**What is being asked**
Check every line of the data below for the string "follows", and copy the ones that hold it.

**Input material**
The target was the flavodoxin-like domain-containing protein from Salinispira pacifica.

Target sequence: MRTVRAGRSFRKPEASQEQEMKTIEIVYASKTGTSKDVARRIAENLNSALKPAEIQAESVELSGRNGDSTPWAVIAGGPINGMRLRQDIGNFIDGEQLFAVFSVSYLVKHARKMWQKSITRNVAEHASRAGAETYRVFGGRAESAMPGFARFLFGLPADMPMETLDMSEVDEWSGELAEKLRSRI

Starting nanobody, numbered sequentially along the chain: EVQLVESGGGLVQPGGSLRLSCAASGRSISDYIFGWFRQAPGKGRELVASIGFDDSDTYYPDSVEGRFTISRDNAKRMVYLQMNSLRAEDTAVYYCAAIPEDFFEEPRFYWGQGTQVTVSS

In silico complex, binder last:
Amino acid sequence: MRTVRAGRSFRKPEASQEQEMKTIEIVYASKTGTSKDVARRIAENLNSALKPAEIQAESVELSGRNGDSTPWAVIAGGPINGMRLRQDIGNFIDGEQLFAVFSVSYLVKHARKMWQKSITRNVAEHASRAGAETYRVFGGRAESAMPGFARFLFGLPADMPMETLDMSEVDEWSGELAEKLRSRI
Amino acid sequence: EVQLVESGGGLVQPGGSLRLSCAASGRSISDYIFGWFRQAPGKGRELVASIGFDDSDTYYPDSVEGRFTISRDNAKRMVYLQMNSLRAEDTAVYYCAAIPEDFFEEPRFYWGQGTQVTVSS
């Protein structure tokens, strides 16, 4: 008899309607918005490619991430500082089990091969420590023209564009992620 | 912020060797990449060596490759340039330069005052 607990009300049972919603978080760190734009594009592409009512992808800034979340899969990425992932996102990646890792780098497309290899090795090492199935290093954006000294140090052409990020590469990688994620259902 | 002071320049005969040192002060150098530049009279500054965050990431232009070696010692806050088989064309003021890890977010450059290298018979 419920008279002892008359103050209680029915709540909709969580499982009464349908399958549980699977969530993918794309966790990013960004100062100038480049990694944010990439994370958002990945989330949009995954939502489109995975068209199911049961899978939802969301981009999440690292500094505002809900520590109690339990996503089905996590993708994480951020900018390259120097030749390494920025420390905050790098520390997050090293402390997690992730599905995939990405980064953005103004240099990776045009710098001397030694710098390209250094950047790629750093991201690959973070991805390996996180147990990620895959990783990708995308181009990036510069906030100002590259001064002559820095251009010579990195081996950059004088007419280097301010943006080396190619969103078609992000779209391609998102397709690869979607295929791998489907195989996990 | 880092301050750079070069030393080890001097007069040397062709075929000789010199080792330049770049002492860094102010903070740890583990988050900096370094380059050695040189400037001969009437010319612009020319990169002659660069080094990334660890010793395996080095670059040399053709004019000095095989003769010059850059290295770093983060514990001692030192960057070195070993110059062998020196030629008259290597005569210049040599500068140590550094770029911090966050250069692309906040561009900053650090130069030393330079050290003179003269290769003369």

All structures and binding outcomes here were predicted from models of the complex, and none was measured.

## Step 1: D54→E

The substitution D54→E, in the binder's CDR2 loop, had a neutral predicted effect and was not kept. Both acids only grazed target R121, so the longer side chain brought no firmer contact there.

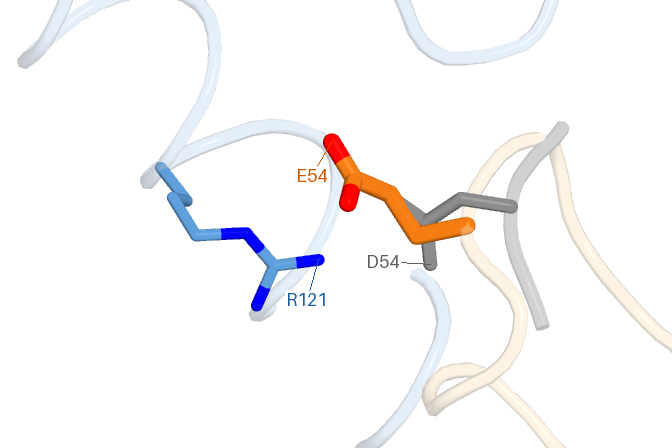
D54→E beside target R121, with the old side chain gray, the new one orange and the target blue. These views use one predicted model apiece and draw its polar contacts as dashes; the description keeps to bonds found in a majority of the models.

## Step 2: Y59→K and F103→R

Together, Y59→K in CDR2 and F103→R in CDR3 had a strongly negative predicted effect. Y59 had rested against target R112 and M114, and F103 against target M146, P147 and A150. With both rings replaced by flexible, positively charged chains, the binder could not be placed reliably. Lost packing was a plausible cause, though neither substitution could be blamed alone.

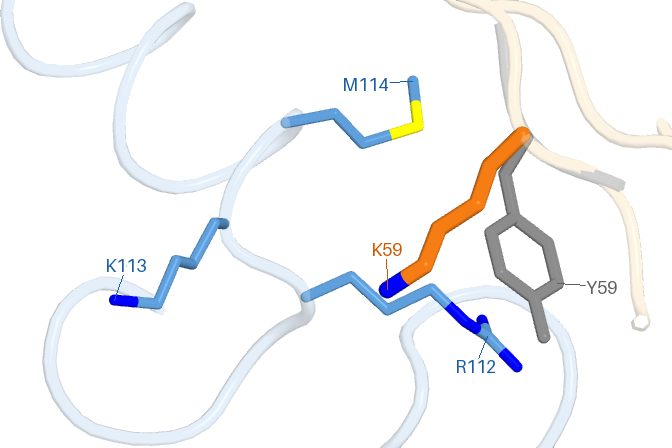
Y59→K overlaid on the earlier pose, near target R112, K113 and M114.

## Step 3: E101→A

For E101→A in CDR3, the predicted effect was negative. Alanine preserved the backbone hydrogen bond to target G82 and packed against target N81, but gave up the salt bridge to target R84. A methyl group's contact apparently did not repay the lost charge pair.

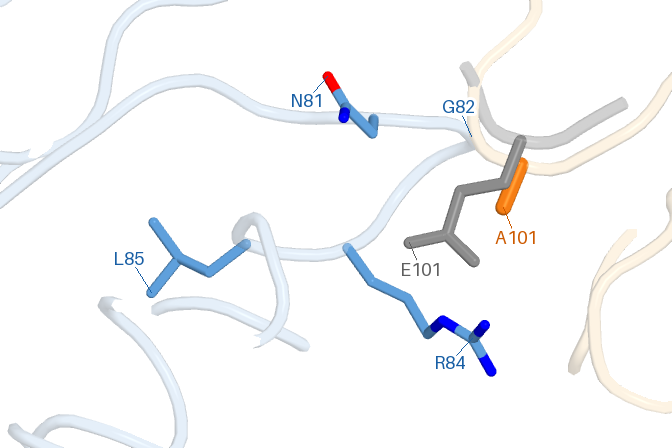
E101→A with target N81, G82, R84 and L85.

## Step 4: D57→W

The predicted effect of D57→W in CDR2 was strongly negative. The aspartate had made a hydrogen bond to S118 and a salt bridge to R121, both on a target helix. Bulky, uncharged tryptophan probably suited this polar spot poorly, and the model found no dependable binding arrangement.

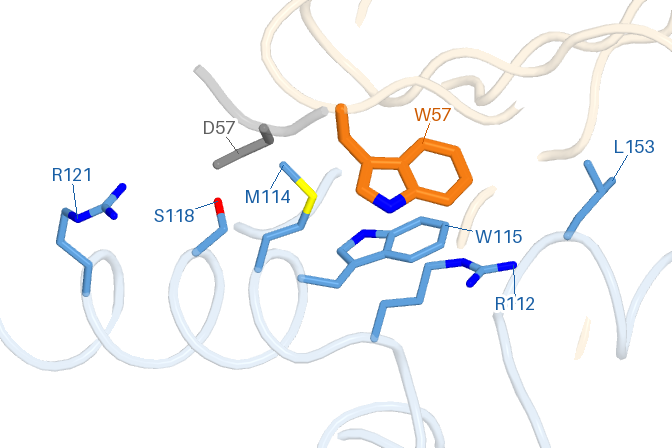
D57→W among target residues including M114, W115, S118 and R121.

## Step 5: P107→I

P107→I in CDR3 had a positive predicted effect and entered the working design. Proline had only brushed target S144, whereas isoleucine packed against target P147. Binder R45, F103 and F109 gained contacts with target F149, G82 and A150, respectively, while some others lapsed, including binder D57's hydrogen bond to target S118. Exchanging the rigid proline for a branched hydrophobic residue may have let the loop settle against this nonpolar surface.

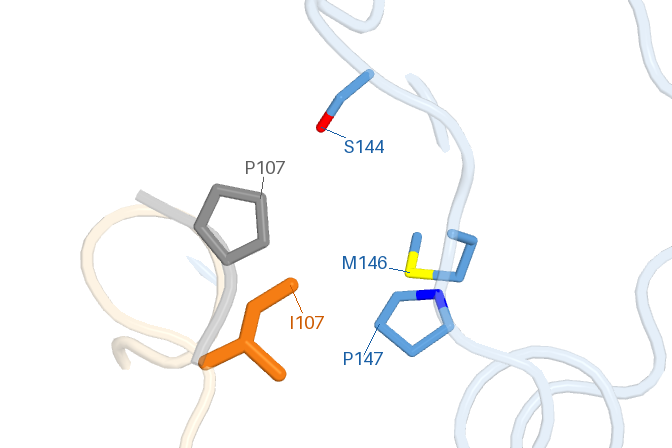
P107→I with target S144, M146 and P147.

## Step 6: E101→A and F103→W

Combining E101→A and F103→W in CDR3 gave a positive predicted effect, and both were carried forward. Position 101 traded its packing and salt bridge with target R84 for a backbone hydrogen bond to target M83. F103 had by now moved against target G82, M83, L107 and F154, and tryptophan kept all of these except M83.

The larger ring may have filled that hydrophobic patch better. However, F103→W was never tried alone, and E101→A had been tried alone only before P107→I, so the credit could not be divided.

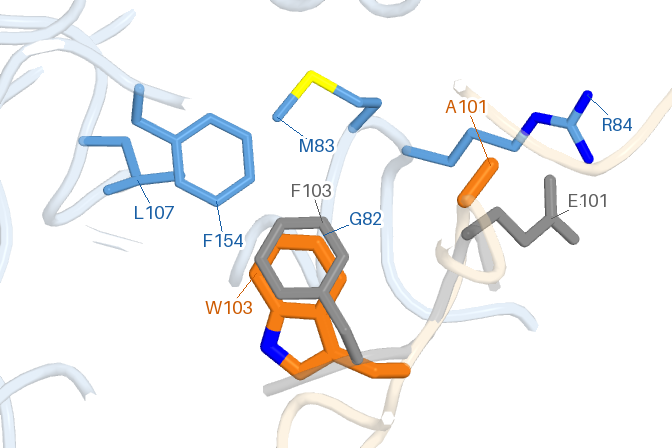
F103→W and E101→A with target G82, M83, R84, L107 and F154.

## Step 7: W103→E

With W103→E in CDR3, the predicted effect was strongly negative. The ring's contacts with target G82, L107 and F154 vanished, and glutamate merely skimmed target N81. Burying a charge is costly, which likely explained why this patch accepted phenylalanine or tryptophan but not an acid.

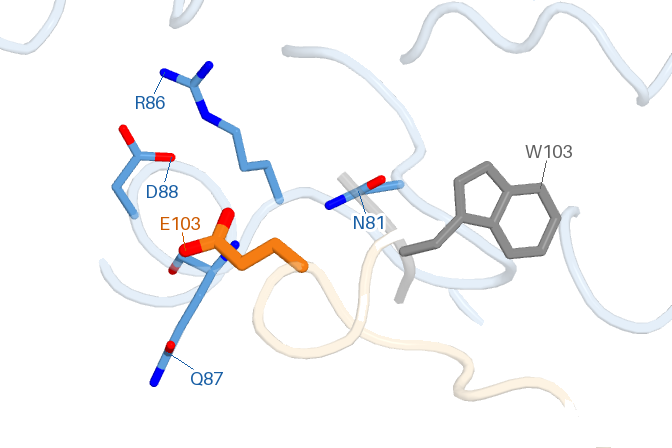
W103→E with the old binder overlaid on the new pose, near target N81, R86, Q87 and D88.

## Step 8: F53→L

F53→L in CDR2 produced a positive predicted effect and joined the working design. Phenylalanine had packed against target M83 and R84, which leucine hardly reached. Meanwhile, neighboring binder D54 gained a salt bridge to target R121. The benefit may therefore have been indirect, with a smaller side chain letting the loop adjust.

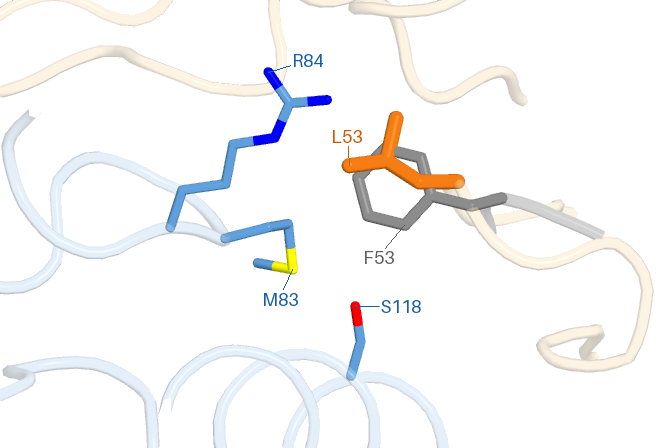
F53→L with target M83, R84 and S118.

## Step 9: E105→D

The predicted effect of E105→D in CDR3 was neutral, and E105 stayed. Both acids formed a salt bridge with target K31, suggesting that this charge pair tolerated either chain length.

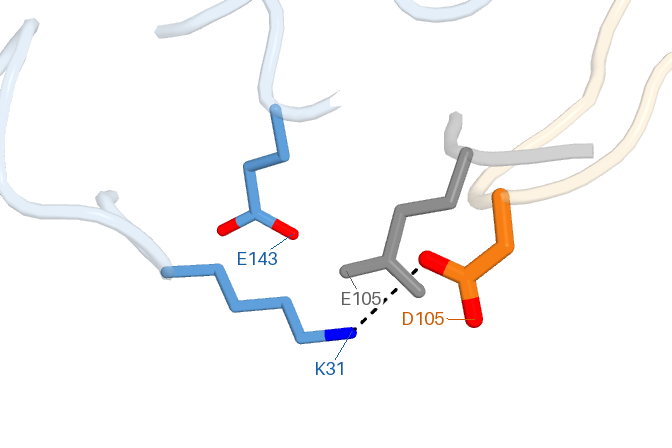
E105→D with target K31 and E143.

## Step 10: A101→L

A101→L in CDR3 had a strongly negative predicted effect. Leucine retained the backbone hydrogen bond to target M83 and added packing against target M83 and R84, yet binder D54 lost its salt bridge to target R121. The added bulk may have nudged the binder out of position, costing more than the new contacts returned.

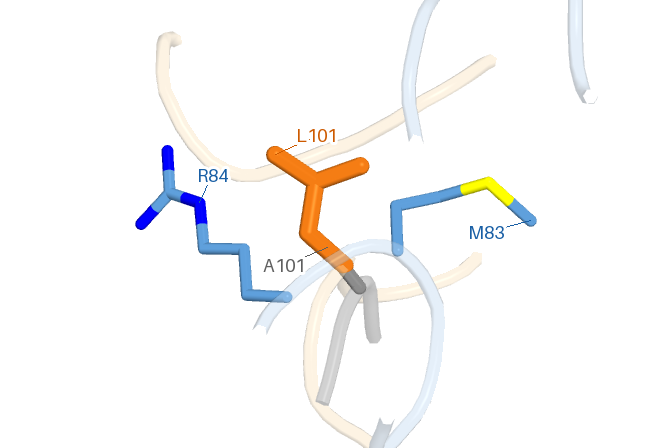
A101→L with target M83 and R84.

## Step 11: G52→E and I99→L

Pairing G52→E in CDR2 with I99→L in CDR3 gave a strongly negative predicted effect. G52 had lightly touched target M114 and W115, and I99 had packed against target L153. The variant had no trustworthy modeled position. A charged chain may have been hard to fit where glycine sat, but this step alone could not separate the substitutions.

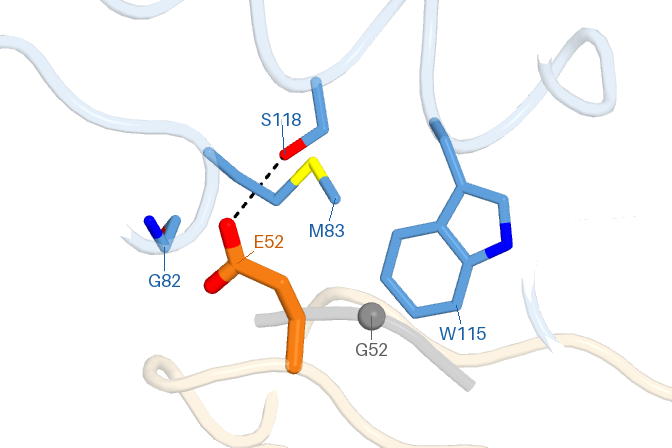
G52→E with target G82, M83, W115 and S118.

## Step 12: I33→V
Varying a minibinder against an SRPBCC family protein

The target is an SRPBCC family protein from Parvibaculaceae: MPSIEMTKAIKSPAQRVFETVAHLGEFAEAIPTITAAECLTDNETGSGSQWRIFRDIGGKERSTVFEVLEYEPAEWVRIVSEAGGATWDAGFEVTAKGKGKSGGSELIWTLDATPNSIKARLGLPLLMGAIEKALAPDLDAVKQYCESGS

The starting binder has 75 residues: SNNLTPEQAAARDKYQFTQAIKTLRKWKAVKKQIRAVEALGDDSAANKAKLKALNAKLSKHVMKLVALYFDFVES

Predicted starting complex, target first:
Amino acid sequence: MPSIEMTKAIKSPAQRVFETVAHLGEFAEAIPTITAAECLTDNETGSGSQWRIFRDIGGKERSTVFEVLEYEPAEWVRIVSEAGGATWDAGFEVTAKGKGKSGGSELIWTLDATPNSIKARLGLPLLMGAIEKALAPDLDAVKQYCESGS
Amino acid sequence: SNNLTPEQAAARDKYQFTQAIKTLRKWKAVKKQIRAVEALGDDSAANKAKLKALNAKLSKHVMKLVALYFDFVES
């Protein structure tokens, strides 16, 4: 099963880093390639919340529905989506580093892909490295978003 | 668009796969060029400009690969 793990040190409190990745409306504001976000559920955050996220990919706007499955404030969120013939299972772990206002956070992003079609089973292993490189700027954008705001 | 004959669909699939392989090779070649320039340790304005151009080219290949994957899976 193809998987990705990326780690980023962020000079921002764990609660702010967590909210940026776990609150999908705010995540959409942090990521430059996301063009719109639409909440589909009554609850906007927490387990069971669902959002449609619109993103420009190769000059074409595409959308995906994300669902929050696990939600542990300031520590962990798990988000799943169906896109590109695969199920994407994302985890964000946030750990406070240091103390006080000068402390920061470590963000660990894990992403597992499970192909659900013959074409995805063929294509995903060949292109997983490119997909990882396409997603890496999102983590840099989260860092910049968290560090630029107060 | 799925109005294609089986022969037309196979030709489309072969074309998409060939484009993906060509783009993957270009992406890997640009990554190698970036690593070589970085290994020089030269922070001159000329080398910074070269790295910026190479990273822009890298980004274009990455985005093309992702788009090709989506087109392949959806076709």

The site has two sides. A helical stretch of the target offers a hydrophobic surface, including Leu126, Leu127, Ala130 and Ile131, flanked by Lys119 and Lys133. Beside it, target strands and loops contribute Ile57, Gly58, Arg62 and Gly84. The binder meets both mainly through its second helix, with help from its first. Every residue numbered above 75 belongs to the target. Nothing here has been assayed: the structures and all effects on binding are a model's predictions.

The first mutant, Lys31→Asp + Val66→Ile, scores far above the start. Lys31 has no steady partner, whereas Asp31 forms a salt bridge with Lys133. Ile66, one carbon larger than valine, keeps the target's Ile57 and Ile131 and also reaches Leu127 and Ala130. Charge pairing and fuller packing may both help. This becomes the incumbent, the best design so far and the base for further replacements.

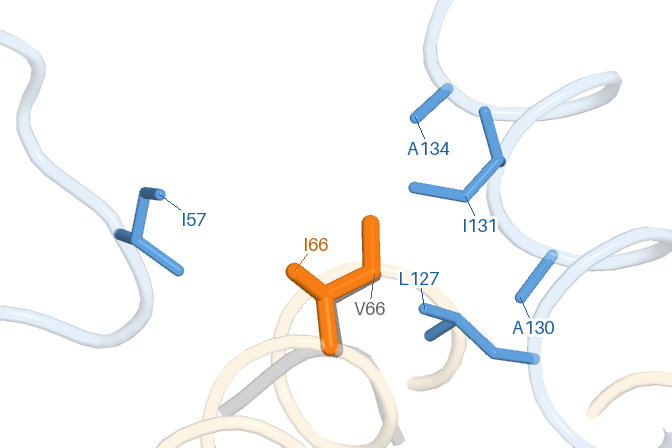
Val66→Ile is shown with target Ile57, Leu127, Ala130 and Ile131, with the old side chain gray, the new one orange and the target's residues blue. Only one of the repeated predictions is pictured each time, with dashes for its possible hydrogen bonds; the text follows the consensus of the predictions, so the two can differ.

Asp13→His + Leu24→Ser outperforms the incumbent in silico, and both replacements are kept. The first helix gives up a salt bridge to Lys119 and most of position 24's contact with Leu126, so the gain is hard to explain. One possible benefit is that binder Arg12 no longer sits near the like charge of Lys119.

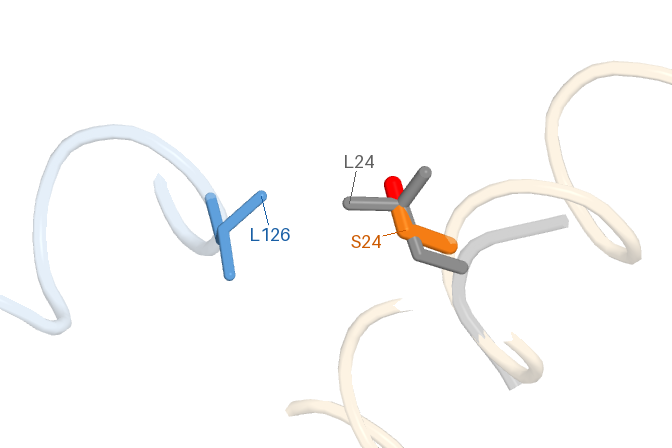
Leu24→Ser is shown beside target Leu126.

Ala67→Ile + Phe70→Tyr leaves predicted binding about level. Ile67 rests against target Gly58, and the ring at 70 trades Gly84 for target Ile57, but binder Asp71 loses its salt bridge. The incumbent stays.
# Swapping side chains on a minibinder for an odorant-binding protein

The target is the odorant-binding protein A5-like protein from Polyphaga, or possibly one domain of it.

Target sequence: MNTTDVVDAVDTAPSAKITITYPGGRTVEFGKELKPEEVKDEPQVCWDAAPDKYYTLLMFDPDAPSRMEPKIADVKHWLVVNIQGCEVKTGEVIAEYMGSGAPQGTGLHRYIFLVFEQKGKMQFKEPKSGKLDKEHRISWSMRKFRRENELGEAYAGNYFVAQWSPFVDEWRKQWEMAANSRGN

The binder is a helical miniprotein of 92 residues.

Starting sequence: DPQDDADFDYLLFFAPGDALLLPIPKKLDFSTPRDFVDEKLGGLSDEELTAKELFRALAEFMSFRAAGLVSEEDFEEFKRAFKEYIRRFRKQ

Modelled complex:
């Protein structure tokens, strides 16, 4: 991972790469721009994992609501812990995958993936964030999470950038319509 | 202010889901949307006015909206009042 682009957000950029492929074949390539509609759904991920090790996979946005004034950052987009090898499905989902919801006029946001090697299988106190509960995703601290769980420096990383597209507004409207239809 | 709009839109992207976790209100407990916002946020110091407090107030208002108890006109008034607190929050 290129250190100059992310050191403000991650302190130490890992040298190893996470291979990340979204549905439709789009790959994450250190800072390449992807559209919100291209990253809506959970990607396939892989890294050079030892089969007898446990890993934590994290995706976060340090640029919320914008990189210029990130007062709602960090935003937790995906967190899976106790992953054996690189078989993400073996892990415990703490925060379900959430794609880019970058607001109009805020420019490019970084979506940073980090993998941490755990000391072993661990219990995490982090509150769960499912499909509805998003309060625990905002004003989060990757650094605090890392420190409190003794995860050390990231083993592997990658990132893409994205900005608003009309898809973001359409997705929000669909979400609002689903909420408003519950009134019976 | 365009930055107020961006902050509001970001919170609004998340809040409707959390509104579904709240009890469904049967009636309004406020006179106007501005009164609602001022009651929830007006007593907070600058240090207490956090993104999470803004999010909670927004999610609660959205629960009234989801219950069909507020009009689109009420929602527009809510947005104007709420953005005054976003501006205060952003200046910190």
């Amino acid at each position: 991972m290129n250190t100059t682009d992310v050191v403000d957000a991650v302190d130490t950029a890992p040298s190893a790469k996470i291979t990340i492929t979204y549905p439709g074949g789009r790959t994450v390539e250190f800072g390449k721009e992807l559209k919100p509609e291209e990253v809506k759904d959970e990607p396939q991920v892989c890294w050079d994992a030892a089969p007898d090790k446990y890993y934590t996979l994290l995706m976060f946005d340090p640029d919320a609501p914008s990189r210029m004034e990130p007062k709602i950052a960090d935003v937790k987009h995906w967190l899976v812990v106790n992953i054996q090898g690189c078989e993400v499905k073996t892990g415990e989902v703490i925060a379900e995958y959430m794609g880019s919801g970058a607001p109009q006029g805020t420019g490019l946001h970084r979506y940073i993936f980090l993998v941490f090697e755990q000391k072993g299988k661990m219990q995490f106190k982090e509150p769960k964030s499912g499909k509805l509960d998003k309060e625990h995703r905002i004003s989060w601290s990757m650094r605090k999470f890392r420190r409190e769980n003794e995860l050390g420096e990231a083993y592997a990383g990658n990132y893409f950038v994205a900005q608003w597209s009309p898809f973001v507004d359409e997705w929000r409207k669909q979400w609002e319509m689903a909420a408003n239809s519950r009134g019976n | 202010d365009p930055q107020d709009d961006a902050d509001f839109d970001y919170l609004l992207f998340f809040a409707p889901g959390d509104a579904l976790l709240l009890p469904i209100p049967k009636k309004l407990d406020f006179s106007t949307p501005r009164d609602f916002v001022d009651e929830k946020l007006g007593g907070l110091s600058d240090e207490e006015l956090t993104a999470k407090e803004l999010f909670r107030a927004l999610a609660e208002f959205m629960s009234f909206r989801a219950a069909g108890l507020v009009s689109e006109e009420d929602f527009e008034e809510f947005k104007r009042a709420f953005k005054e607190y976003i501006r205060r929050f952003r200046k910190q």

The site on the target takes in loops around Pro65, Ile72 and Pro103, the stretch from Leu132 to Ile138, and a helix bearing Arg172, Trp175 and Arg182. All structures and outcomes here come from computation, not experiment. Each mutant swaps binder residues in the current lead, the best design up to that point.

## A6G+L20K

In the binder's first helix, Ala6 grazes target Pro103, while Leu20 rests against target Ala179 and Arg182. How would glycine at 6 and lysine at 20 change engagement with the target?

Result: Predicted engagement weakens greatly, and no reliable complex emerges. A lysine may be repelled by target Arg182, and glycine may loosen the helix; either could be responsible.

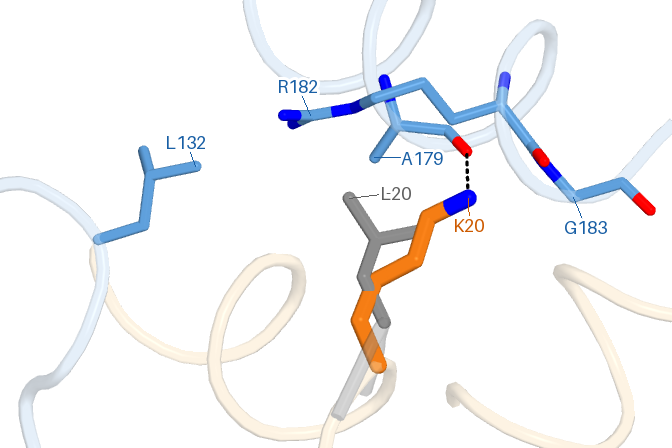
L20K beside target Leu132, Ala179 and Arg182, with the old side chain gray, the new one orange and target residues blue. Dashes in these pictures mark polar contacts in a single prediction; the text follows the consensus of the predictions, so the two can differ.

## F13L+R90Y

**Response for this exercise**
Val66→Ile is shown with target Ile57, Leu127, Ala130 and Ile131, with the old side chain gray, the new one orange and the target's residues blue. Only one of the repeated predictions is pictured each time, with dashes for its possible hydrogen bonds; the text follows the consensus of the predictions, so the two can differ.
L20K beside target Leu132, Ala179 and Arg182, with the old side chain gray, the new one orange and target residues blue. Dashes in these pictures mark polar contacts in a single prediction; the text follows the consensus of the predictions, so the two can differ.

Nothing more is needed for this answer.